Ich habe dieses Buch mit großem Interesse und steigender Begeisterung gelesen, Begeisterung für die Art der Lebensbeschreibung sowie für die Person Emilie Flöges selbst. Aufmerksam auf sie geworden bin ich beim Besuch eine Klimt-Ausstellung im Leopold Museum im Herbst dieses Jahres. Dort wurden neben Klimts Gemälden und Zeichnungen auch Objekte und Fotographien aus dem Modesalon Flöge gezeigt, was mich anfangs wunderte. Erst die Erläuterungen verdeutlichten, welch großen Einfluss Emilie Flöge anfangs als Geliebte und später als lebenslängliche enge Freundin auf Gustav Klimt hatte. Die beiden verband „die Innigkeit eines Paares, das die körperliche Intimität hinter sich gelassen hatte.“
Zweimal malte Klimt Emilie Flöge, einmal als 17jährige im klassischen Stil, später als erwachsene Frau in einem der für Klimt typischen Phantasiekleider, die mit dem Hintergrund verschwimmen. Diese Bilder sind in dem Buch als farbige Reproduktionen beigegeben zusammen mit einem Bild einer Sonnenblume, die von Kunstexperten als symbolische Darstellung Emiliens interpretiert wird.

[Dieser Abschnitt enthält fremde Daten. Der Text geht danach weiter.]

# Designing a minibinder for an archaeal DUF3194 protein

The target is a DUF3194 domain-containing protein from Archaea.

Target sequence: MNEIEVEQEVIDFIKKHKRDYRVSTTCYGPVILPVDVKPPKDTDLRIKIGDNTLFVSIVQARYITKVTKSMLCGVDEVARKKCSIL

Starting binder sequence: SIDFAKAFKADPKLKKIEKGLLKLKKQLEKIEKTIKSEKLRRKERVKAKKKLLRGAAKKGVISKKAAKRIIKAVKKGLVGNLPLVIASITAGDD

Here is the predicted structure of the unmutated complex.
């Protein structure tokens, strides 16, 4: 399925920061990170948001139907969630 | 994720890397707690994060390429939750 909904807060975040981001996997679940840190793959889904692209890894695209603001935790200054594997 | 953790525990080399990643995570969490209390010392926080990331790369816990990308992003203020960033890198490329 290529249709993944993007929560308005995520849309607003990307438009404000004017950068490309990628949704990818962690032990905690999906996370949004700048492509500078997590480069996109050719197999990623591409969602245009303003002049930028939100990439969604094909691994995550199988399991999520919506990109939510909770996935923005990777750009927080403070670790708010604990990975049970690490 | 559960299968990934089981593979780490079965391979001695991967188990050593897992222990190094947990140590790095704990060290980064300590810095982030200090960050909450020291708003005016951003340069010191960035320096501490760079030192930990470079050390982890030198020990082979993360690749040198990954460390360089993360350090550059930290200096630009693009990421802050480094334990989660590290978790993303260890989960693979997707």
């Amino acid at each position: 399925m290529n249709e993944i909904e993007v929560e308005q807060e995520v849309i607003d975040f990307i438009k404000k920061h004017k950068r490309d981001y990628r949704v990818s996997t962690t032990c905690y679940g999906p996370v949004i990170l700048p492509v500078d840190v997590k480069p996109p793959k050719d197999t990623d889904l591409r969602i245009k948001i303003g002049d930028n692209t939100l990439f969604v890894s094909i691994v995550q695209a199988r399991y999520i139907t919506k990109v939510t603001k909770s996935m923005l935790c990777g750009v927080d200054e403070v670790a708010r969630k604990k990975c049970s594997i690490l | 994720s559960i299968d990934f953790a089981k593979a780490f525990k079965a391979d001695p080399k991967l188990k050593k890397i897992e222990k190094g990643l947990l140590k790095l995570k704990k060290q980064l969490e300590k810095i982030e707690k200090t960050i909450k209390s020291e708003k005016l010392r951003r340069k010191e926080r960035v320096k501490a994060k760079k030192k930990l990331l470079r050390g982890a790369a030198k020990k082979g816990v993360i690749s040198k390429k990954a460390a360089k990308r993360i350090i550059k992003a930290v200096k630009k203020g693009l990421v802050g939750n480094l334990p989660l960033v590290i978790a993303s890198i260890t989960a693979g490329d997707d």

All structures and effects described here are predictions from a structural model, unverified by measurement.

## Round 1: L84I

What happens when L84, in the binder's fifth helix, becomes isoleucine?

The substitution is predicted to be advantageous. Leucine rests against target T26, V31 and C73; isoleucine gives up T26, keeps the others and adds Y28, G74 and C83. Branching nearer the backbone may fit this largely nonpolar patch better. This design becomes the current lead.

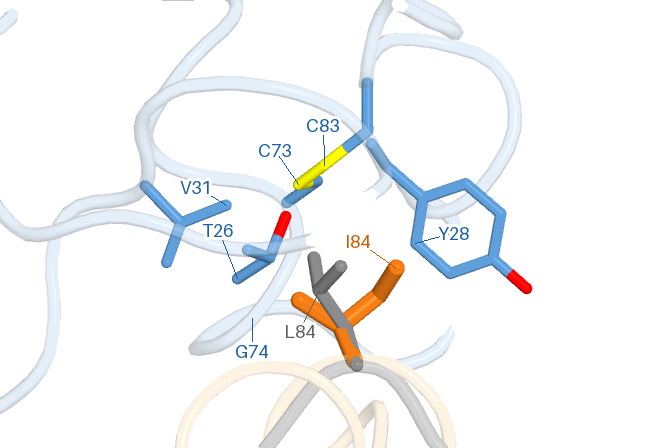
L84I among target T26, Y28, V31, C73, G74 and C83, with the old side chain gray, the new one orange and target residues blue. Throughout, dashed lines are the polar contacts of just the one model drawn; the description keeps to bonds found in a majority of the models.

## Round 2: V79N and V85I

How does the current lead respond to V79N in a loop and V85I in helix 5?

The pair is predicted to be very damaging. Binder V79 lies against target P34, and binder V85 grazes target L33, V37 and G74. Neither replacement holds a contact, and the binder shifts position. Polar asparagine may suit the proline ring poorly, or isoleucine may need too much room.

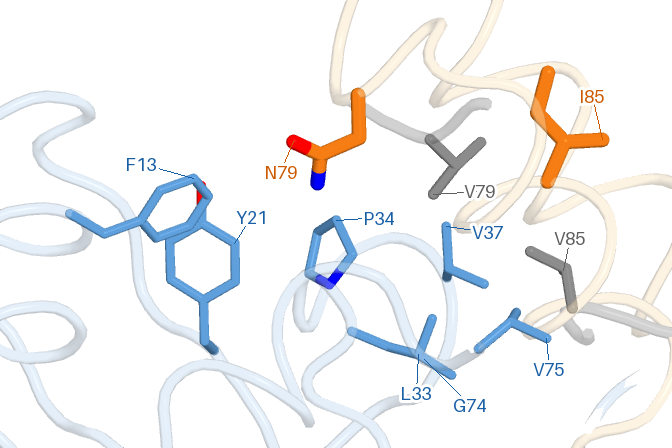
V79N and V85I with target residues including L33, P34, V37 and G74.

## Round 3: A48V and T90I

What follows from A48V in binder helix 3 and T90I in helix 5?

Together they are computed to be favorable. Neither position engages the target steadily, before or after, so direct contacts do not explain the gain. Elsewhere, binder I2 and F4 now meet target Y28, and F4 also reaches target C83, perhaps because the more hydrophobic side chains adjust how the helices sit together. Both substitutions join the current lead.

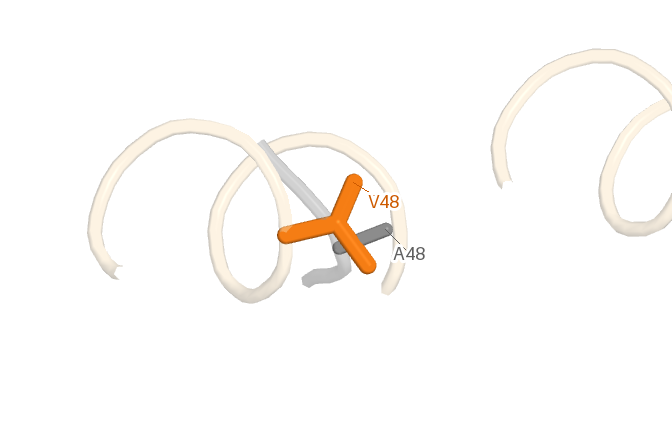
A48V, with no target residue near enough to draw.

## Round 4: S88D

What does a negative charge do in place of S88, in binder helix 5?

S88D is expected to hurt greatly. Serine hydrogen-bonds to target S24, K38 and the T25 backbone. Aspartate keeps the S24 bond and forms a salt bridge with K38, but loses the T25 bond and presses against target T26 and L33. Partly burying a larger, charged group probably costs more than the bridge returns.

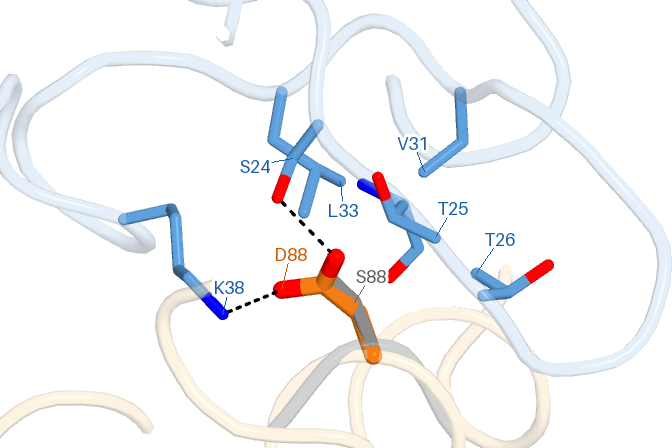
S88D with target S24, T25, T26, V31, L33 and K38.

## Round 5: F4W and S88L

Der zwischen wissenschaftlicher und literarischer Biographie schwankende Text – die Autorin stellt detailliertes und umfangreiches Wissen zur Schau, vergönnt uns aber kein Quellenverzeichnis – ließ mich anfangs im Unklaren, was ich vor mir habe. Bald aber versetzte mich der Faktenreichtum und die lebhafte Schilderung einzelner Szenen in das Wien der Jahrhundertwende und ließ mich als unsichtbarer Beobachter am Leben des Flöges und Klimts teilhaben. Auf diese Weise habe ich nicht nur ein tieferes Verständnis des Künstlers Klimt und seiner Werke erlangt, sondern auch die Achtung vor dem Lebenswerk von Emilie Flöge und ihren Schwestern, sowie anderer Damen (wie Berta Zuckerkandl-Szeps) der Wiener Gesellschaft, die den Frauen ihrer Zeit in der Kleidung und darüber hinaus größere Freiheit eroberten.
Ich habe das Buch mit großem Gewinn gelesen und wünsche ihm viele weitere Leser, so dass die eindrucksvollen männlichen und weiblichen Gestalten dieser Zeit dem Vergessen entrissen werden.
Dieses Buch hat mich gepackt, ich konnte es kaum weglegen. Die Geschichte der Emilie Flöge und ihre Beziehung zu Gustav Klimt wird hier in kurzen biografischen Anekdoten erzählt. Es geht um Liebe und Kunst aber mich hat vor allem die so persönlich geschilderte Geschichte Emilies berührt, die als moderne Frau im konservativen Wien lebt und ihre Bestimmung als emanzipierte Modeschöpferin lebt.